I heard about another simpler” service aimed to replace Medium - Typehut. Of course, I gave a try. It took everything from Medium — good and bad. Simplified what was already good and simple - editor. Kept all that was bad as is. No RSS. No title-less posts. No custom styles.

Apparently, Google plans to charge for using reCAPTCHA. Looks like we have trained Google’s algorithm well enough now that they do not need to run the service anymore. Best way to kill it is by start charging for it.

I cut my hair at home today with some” help from my wife. Then I helped my dad with his hair. He looked satisfied. He stressed and did so many-a-times, how close his hair looked to those cut professionally.

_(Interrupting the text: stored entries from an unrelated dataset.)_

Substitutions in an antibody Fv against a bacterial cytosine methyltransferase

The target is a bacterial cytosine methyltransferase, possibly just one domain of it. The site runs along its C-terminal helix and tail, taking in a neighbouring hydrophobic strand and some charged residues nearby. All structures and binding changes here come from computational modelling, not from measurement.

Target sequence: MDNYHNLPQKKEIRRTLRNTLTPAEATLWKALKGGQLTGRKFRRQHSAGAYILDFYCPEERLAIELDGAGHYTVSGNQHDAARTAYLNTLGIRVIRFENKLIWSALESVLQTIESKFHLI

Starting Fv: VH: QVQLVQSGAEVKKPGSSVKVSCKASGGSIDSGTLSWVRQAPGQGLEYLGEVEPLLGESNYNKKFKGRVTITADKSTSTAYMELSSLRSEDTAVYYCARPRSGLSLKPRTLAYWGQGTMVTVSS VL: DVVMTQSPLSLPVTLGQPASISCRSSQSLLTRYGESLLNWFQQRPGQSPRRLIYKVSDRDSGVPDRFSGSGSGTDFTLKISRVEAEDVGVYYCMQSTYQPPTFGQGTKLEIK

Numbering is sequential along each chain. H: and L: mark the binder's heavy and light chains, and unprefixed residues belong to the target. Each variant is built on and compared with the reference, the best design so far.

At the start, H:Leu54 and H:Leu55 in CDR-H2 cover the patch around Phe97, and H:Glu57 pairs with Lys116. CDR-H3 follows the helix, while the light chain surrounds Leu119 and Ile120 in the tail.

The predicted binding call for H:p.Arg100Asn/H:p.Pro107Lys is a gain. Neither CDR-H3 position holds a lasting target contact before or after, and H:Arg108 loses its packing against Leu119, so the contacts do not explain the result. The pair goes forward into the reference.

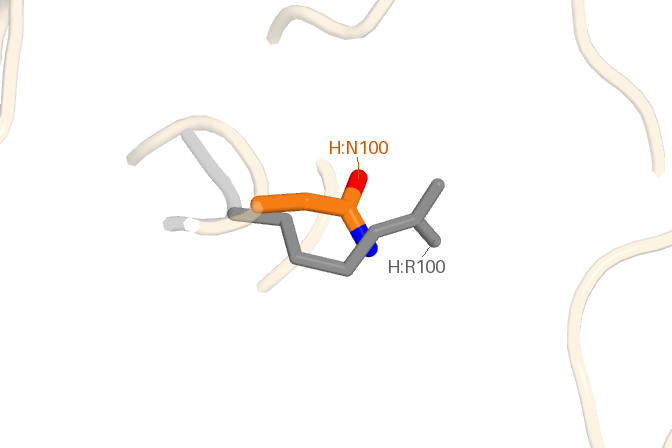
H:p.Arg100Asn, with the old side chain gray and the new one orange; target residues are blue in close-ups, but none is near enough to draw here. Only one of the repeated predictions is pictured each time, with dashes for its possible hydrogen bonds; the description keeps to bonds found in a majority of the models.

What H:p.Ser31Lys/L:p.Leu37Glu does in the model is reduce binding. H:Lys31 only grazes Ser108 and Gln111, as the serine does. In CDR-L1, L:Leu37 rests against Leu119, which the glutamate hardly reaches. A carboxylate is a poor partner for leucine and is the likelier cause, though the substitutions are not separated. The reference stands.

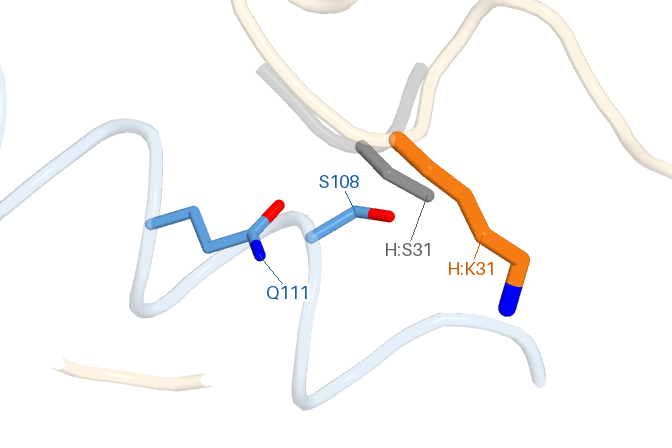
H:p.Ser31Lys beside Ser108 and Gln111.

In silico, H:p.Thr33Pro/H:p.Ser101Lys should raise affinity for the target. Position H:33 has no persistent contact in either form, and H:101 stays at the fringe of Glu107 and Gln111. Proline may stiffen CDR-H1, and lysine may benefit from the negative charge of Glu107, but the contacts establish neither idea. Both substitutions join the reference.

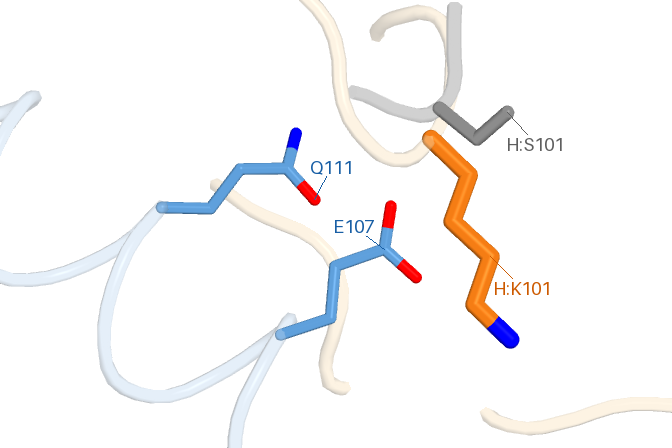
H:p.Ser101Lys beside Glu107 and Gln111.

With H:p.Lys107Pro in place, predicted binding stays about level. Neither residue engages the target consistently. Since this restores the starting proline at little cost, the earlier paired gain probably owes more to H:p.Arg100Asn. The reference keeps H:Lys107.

Funny how some services deemed essential are not so in reality.

I find it ironic that the everything store” has found it extremely difficult to serve customers in India. I haven’t managed to order anything from Amazon. The specific stores for groceries or vegetables, on the other hand, have managed to thrive. I do wonder why.

I have been winding every day down with this playlist on Spotify — Calming Acoustic. It relieves me of all the stress accumulated throughout the day. Allows me to focus on a few things that matter the most. And to spend some quiet time with me.

I am avoiding anything too serious in these times — searching for something to binge-watch that is light but at the same time intriguing. I had enjoyed the comedy police procedurals like Castle and Psych. I’m sure there would be something similar to be streamed somewhere.

I have realized that am not afraid to click the Follow” link on a profile on Micro.blog. I believe it is the lack of an algorithmic timeline that prevents the whole reading experience from becoming overwhelming. The list of post is never too much - so keeps the timeline sane.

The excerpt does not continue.